- **Material provided**:
────────────────────

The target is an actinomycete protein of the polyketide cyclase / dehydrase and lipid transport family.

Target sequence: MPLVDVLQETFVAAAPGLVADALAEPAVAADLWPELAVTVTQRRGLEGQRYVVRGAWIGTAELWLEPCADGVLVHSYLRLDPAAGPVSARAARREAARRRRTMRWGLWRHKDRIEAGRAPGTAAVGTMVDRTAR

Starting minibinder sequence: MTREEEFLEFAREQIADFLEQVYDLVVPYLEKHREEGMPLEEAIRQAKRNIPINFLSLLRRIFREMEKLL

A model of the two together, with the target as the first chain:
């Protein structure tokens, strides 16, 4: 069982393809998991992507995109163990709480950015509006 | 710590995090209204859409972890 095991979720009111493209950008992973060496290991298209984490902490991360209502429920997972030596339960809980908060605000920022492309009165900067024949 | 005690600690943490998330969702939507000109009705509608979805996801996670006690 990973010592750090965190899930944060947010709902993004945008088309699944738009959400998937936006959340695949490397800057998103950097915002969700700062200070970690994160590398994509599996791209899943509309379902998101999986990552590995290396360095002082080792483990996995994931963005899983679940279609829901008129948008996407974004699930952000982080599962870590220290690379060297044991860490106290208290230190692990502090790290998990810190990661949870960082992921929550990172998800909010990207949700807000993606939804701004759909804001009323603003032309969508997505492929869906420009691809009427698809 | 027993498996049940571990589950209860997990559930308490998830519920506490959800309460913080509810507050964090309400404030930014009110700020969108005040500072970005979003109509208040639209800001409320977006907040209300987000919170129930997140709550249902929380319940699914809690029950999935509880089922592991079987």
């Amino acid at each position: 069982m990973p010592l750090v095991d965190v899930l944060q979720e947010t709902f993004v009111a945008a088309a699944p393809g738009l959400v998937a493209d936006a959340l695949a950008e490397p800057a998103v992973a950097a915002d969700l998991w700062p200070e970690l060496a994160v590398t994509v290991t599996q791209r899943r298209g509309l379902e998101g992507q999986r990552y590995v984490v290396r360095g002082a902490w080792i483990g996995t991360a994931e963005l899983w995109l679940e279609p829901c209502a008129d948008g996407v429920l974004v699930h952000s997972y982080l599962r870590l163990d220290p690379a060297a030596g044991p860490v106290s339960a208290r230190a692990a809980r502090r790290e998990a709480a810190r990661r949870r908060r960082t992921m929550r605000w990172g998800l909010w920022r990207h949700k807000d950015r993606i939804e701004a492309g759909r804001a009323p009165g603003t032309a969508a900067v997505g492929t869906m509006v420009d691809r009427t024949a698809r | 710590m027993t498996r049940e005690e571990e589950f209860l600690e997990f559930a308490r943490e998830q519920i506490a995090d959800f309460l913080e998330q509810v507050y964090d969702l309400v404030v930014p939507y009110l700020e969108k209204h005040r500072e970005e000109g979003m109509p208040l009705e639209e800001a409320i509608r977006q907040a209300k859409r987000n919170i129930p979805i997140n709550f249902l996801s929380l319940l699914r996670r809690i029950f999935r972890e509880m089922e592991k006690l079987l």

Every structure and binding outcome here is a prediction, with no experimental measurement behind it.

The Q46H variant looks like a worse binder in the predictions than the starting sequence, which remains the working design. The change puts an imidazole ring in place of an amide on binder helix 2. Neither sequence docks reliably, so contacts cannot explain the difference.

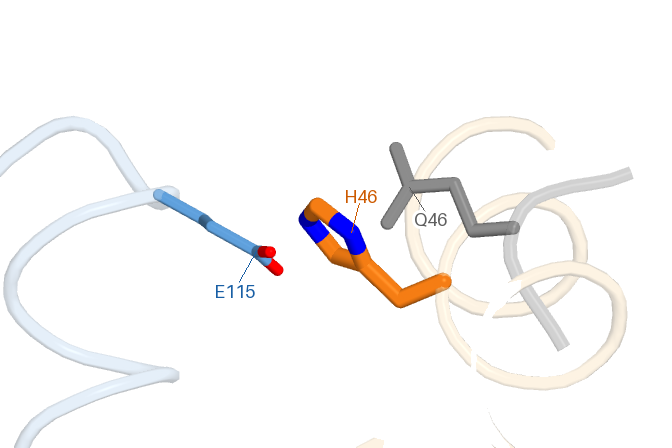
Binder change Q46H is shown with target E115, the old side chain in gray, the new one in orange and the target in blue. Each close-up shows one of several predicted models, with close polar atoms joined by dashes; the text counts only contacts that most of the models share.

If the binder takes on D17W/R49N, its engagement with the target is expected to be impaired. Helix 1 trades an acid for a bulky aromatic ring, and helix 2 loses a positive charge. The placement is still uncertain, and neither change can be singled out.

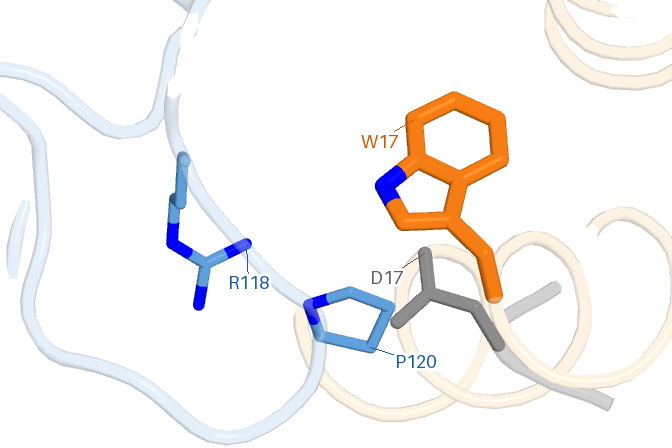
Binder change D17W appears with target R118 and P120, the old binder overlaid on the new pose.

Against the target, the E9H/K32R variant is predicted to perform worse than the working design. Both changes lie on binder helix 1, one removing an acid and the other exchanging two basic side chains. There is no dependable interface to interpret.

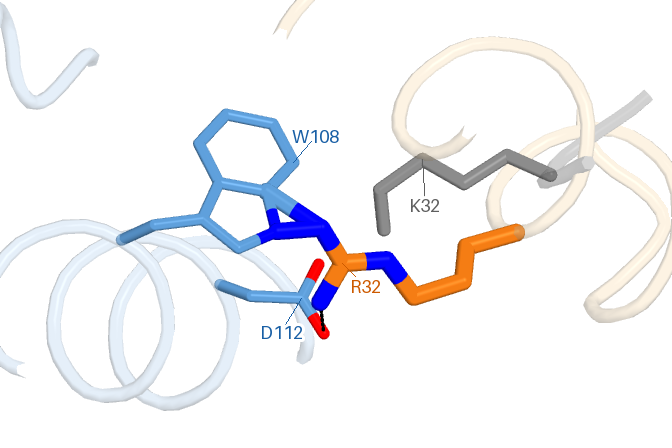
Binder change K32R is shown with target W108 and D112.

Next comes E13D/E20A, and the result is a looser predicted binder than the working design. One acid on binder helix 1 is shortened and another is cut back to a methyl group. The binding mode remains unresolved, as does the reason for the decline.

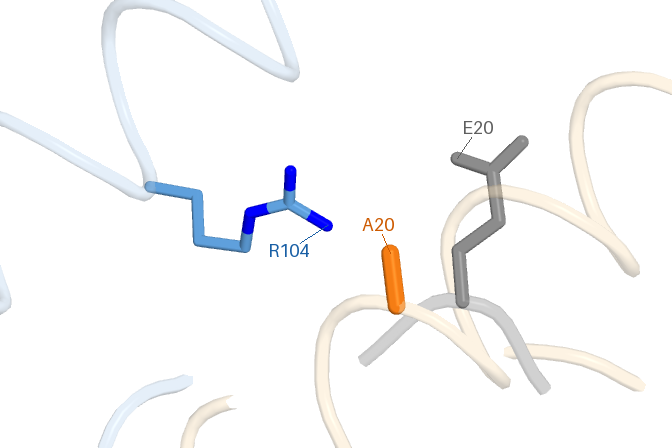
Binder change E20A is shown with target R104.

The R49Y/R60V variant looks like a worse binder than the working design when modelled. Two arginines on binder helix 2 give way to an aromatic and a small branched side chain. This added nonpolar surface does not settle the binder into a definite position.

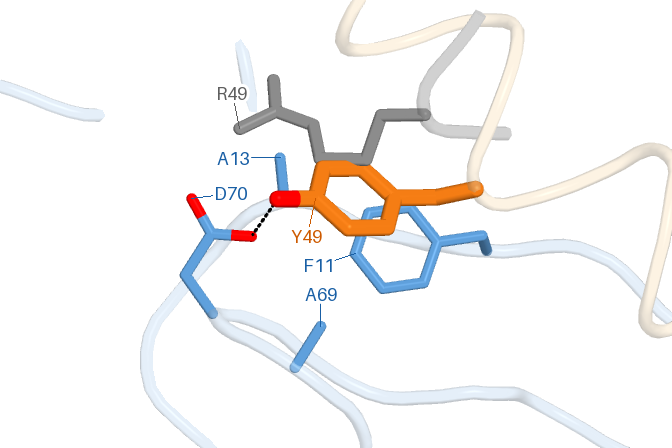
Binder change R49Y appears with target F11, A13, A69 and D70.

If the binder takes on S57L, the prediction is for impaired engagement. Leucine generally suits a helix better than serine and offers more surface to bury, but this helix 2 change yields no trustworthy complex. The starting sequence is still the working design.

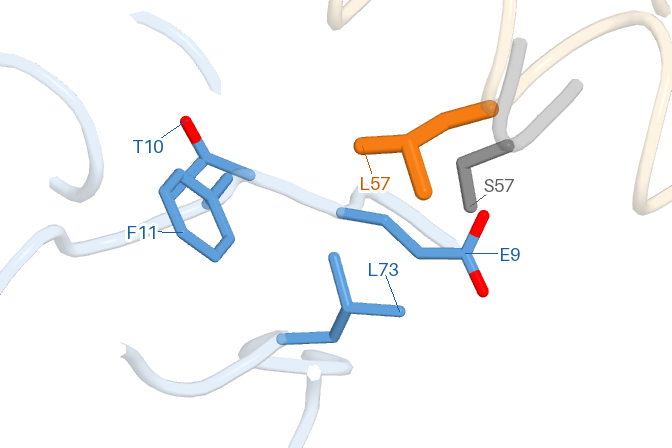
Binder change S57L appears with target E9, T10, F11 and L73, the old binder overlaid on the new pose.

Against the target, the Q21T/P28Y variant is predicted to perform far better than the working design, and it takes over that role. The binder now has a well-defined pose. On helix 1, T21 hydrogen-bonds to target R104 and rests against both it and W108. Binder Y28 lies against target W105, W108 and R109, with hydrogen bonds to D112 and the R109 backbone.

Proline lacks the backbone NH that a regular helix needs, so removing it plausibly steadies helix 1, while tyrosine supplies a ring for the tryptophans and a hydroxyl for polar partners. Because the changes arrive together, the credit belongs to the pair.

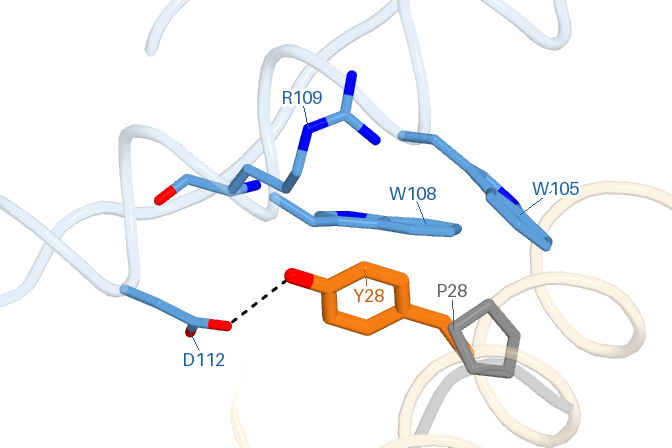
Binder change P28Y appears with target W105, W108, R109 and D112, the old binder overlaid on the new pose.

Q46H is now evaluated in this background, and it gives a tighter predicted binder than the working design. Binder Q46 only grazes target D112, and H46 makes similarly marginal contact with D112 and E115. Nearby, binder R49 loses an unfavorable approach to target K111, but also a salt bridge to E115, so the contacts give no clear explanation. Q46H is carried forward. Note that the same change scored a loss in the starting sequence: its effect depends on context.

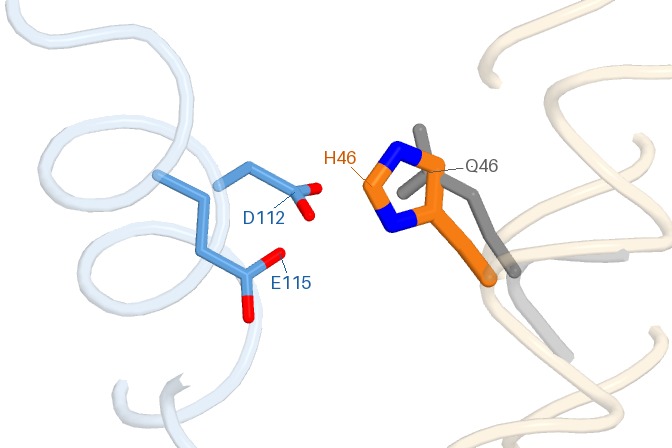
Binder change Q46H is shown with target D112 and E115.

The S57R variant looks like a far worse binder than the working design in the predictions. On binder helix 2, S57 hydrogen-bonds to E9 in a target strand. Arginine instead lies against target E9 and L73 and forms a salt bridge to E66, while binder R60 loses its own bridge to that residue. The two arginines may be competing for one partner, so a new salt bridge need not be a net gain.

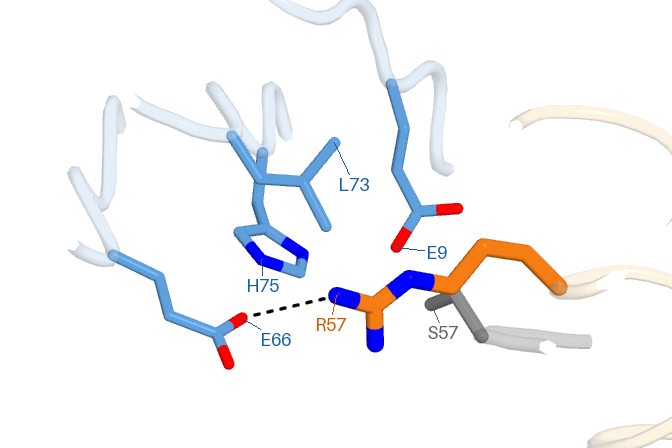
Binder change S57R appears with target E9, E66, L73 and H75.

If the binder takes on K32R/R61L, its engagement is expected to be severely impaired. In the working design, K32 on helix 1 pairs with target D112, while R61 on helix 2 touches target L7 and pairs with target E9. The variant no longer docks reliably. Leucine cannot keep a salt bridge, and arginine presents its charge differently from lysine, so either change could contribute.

────────────────────

- **Your instructions**: Lines above with "charge" in them are the ones to copy.

- **Reply**:
If the binder takes on D17W/R49N, its engagement with the target is expected to be impaired. Helix 1 trades an acid for a bulky aromatic ring, and helix 2 loses a positive charge. The placement is still uncertain, and neither change can be singled out.
If the binder takes on K32R/R61L, its engagement is expected to be severely impaired. In the working design, K32 on helix 1 pairs with target D112, while R61 on helix 2 touches target L7 and pairs with target E9. The variant no longer docks reliably. Leucine cannot keep a salt bridge, and arginine presents its charge differently from lysine, so either change could contribute.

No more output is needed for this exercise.